Data records Start Marker

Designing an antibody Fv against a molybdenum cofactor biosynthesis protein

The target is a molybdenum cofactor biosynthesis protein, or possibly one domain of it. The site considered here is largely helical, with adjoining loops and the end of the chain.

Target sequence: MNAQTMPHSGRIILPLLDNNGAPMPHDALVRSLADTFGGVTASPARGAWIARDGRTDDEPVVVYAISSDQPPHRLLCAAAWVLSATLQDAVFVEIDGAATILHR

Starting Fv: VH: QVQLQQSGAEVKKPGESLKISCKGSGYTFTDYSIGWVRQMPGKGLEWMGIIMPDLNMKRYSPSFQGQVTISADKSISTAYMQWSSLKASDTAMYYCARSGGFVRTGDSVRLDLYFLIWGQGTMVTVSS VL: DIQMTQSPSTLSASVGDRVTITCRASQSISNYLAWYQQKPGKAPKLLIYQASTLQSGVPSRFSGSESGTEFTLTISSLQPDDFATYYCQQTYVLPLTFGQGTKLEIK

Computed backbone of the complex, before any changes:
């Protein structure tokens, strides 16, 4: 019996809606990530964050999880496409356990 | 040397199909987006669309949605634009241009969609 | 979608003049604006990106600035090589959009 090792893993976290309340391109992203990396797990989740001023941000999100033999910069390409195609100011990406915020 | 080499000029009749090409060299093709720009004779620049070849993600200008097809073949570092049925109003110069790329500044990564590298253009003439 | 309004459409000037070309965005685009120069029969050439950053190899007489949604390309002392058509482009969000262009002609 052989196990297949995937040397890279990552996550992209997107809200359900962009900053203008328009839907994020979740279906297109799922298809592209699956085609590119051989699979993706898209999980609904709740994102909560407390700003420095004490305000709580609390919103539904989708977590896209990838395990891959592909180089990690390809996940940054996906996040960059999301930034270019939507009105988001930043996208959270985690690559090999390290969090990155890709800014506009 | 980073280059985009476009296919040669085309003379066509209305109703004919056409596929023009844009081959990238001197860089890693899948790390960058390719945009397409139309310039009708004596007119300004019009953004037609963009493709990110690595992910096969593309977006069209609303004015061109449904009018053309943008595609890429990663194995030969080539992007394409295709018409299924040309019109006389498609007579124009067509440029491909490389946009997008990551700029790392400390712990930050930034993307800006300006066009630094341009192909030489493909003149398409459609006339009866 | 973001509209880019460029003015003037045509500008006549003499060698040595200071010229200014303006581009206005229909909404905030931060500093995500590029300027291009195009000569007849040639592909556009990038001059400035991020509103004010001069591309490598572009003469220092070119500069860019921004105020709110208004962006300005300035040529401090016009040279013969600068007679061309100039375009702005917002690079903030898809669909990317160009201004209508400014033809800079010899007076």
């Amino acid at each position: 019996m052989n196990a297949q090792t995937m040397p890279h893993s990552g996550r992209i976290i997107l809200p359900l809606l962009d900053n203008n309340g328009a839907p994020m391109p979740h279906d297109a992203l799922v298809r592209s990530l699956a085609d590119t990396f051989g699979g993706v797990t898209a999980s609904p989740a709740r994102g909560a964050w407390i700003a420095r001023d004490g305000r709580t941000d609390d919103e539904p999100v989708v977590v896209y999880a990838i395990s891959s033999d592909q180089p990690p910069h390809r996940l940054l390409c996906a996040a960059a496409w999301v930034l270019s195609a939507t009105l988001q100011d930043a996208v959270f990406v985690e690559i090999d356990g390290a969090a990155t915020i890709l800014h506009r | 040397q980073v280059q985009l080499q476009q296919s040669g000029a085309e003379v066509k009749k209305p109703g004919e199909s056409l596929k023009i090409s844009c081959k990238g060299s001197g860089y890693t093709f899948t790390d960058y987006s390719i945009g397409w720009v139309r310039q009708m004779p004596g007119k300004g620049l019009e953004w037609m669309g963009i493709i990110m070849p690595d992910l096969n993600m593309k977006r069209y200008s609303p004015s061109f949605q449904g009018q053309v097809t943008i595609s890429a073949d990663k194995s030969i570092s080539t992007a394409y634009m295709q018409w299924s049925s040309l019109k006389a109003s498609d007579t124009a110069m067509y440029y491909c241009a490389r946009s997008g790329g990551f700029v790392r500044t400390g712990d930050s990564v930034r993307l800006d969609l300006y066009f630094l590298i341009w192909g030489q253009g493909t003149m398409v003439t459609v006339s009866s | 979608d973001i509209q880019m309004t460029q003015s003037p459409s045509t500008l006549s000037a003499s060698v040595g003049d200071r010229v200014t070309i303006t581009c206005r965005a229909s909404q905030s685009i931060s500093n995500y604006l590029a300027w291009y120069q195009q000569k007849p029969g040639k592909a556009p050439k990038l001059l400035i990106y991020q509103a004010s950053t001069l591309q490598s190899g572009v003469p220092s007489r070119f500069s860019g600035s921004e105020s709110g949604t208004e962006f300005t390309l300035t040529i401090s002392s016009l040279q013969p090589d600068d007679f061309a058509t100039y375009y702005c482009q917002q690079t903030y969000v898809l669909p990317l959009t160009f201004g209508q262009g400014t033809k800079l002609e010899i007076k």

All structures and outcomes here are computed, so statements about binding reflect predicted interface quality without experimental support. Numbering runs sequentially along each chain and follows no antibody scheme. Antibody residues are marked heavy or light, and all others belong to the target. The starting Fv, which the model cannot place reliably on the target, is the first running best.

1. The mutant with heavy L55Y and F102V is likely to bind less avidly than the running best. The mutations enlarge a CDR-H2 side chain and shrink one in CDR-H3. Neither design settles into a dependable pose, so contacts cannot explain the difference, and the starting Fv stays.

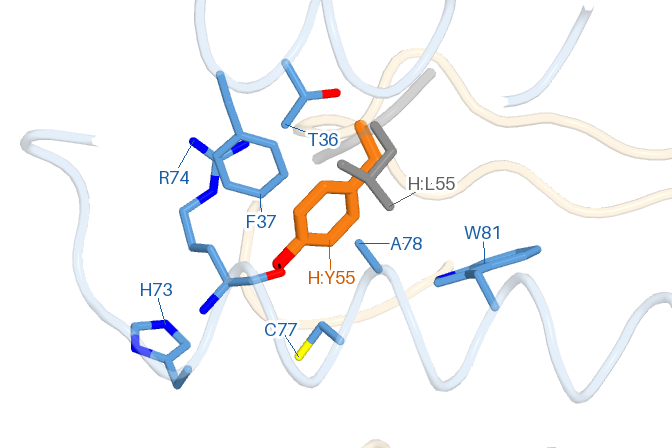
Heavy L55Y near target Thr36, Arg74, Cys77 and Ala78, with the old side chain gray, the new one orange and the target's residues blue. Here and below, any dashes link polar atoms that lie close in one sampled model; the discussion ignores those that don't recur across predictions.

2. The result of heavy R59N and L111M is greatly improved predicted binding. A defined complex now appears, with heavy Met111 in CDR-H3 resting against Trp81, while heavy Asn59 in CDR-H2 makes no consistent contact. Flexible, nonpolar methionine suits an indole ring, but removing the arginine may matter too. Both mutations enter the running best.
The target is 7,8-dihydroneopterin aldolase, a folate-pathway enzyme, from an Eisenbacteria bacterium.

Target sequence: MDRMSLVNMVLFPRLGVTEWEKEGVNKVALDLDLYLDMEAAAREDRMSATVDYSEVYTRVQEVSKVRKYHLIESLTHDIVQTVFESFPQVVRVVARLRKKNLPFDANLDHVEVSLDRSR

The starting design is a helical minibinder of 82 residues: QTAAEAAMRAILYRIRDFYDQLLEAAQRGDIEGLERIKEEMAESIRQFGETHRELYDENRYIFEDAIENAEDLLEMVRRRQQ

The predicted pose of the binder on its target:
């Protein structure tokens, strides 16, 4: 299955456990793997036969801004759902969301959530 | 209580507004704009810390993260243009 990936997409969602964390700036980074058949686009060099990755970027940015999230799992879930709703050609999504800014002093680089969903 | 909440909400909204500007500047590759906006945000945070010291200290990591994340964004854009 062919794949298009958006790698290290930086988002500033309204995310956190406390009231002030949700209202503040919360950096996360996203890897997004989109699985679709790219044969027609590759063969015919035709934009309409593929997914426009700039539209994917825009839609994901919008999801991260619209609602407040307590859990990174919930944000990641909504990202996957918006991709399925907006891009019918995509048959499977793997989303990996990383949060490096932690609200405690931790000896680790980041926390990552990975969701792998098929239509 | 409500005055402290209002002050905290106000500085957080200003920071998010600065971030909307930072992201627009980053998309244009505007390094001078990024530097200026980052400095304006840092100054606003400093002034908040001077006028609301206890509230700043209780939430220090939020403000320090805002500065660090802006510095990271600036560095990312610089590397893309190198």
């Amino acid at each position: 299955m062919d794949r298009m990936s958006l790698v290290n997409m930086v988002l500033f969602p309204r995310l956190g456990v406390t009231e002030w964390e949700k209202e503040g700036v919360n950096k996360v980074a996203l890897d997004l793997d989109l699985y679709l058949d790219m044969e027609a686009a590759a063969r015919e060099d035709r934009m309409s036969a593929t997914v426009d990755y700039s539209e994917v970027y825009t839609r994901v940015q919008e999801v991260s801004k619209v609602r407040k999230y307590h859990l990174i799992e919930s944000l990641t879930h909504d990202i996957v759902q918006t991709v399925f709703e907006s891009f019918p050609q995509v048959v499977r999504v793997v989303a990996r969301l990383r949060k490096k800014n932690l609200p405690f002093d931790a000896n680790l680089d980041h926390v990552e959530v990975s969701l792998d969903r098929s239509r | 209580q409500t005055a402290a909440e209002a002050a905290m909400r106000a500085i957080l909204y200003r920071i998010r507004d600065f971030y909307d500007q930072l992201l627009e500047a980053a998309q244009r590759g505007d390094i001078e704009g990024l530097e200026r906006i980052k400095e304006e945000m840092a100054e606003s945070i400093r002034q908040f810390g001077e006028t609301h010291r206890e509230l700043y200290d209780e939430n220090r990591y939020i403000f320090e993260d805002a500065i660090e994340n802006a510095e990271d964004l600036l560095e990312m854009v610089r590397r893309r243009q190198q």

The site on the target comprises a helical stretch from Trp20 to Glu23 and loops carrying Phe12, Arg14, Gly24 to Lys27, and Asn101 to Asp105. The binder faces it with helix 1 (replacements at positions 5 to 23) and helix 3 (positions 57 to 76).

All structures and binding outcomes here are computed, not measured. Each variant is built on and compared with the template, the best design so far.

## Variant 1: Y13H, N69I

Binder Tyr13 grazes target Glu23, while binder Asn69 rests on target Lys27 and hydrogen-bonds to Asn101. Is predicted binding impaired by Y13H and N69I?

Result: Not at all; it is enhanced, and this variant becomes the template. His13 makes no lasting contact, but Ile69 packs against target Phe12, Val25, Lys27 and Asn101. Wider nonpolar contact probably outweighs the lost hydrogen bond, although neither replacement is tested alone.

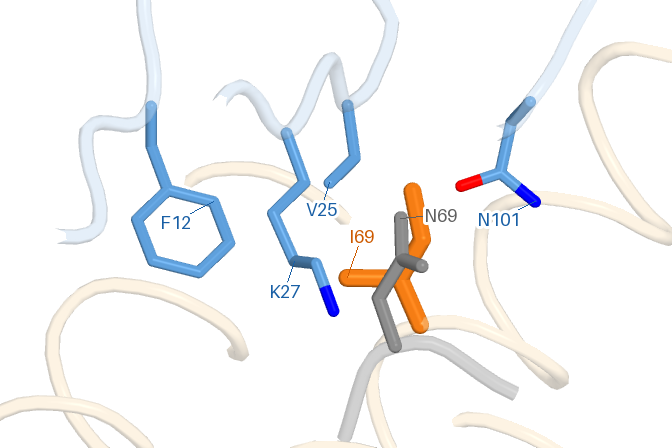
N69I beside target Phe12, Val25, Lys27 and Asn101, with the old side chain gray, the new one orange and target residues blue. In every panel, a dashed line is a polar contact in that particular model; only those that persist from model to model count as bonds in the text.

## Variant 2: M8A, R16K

Data records End Marker
Data records Start Marker

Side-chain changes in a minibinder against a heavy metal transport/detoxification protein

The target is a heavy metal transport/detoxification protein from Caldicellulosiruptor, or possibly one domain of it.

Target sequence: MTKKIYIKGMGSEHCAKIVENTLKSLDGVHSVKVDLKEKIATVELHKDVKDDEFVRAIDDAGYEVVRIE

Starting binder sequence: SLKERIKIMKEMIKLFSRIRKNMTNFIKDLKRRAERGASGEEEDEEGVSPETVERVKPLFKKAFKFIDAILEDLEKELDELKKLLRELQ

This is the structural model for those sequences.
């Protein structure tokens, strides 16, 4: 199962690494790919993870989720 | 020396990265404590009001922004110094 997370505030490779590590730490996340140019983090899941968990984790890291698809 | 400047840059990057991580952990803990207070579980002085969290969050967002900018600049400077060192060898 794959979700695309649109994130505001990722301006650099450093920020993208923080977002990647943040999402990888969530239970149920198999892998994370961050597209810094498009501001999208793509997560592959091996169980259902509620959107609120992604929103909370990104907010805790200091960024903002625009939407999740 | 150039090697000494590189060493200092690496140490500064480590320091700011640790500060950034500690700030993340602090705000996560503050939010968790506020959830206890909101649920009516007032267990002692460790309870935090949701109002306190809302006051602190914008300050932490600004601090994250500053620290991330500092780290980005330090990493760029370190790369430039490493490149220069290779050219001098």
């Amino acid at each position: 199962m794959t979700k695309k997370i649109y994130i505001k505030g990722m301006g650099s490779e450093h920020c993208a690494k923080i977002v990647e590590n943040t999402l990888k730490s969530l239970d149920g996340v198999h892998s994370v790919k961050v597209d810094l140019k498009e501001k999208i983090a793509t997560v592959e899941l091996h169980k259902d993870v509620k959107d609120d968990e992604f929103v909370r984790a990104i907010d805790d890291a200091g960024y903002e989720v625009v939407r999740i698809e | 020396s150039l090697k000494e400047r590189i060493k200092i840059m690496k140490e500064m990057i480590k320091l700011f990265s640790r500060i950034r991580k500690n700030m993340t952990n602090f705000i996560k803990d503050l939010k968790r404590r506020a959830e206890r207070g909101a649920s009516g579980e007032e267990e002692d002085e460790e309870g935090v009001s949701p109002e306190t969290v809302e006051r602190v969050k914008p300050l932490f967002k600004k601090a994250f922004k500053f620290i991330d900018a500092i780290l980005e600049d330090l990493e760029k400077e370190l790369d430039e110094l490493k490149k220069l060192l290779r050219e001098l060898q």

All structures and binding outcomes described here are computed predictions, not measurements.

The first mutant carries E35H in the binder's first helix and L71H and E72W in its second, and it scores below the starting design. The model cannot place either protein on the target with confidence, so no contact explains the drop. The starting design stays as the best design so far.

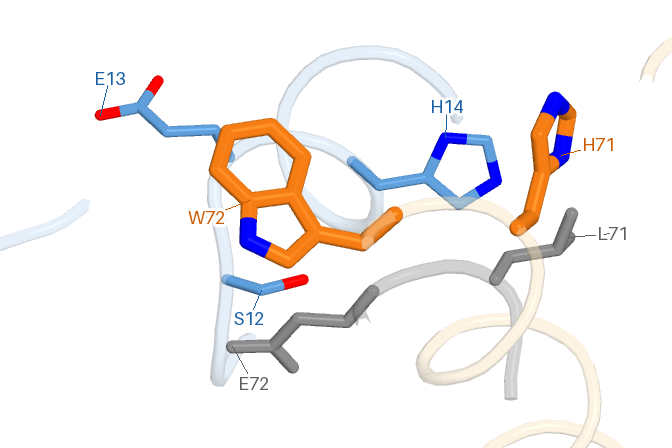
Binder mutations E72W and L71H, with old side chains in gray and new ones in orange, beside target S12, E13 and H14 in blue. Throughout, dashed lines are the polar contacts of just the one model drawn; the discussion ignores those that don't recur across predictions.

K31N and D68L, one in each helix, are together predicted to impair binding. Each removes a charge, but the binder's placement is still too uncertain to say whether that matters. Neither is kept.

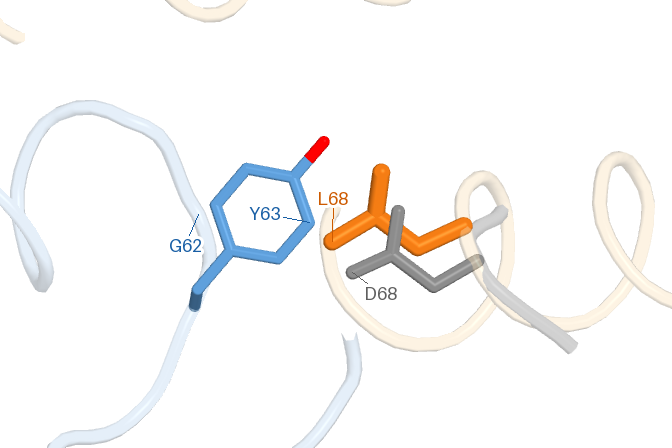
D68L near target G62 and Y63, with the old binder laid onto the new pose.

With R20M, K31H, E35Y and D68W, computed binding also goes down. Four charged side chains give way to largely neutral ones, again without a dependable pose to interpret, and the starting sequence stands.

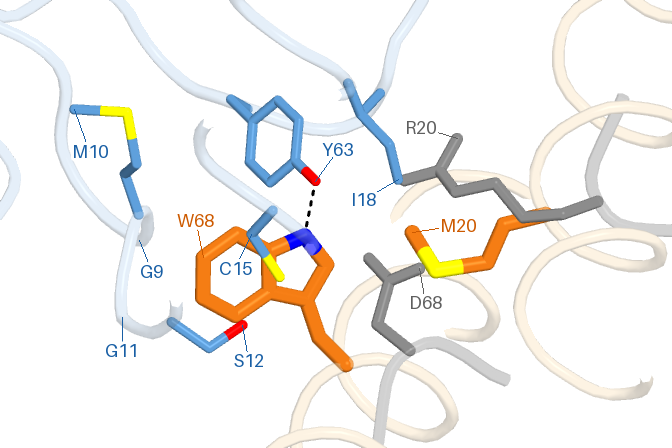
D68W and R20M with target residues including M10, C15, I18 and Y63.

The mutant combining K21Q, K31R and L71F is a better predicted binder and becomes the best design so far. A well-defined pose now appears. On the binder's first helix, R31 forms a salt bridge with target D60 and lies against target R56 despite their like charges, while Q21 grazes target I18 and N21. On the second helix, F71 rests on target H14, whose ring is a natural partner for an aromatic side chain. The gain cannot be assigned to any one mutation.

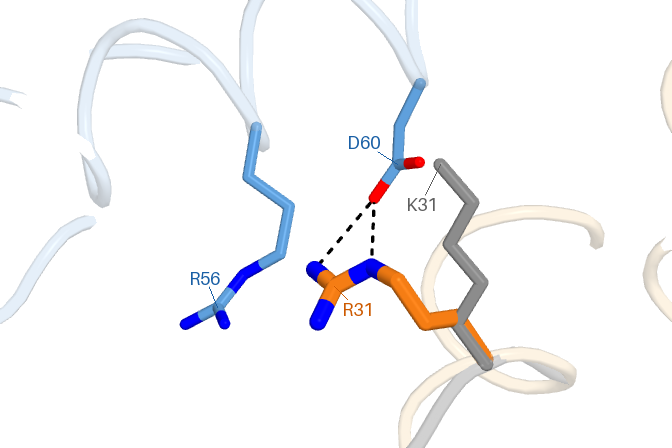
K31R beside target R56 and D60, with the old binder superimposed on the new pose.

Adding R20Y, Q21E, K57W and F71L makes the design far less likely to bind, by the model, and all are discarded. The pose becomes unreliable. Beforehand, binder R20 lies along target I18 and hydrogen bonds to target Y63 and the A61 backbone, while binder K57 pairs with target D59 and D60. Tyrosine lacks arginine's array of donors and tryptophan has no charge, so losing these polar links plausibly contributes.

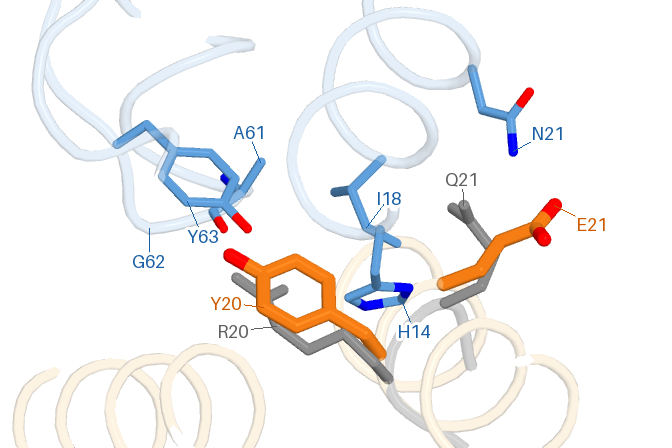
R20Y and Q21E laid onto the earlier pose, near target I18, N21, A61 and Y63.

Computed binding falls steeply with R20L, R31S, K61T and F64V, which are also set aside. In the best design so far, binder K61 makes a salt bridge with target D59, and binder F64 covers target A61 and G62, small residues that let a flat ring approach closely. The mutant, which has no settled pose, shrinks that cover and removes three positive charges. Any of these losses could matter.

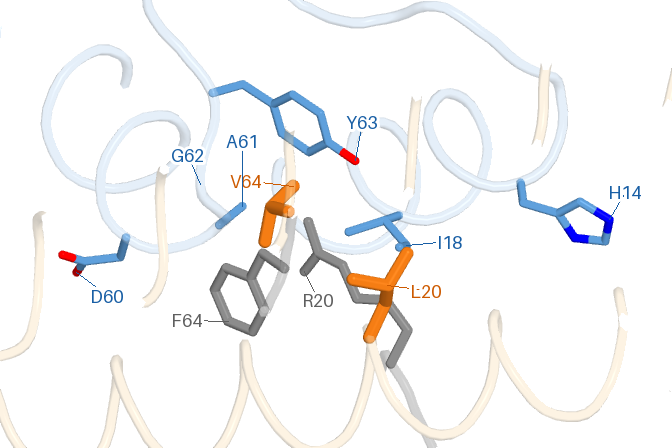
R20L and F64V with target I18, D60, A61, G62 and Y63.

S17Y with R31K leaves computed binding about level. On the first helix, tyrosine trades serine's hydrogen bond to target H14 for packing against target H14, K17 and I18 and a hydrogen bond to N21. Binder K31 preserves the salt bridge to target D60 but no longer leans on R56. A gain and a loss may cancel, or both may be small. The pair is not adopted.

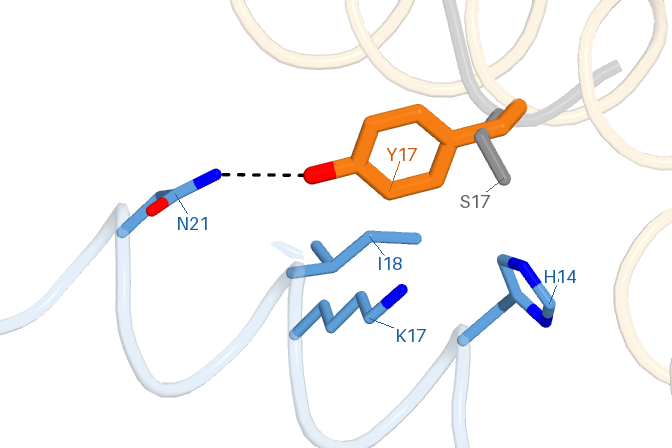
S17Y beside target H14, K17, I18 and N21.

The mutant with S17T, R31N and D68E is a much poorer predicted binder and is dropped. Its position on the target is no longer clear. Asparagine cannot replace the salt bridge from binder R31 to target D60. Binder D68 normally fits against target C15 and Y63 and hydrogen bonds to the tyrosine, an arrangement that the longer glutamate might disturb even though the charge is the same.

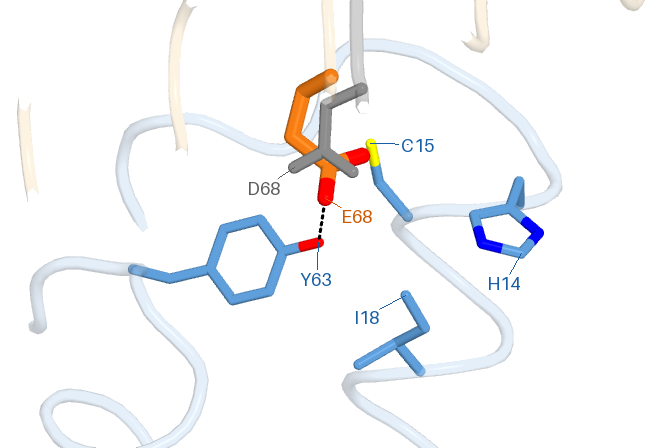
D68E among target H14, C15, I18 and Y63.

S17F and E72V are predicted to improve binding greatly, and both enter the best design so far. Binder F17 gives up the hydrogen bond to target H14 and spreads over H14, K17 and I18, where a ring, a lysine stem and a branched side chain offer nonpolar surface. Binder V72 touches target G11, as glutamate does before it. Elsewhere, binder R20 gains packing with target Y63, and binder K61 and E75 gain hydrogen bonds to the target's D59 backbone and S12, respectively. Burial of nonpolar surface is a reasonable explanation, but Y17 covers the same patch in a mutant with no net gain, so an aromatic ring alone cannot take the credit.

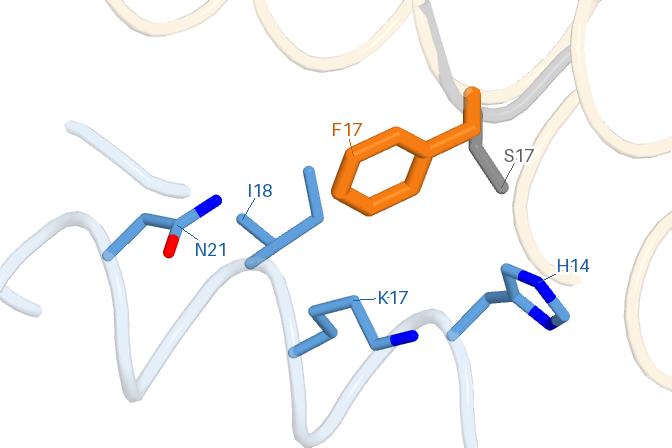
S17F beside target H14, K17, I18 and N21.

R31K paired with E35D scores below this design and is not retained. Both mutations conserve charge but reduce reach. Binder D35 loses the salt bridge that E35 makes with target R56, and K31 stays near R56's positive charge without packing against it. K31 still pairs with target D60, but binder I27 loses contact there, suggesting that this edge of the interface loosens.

Data records End Marker

Try it:
Write out the lines above from the one with "K31N and D68L, one" through the one with "D68W and R20M", ends included, exactly; no picture goes in.

Answer section:
K31N and D68L, one in each helix, are together predicted to impair binding. Each removes a charge, but the binder's placement is still too uncertain to say whether that matters. Neither is kept.

D68L near target G62 and Y63, with the old binder laid onto the new pose.

With R20M, K31H, E35Y and D68W, computed binding also goes down. Four charged side chains give way to largely neutral ones, again without a dependable pose to interpret, and the starting sequence stands.

D68W and R20M with target residues including M10, C15, I18 and Y63.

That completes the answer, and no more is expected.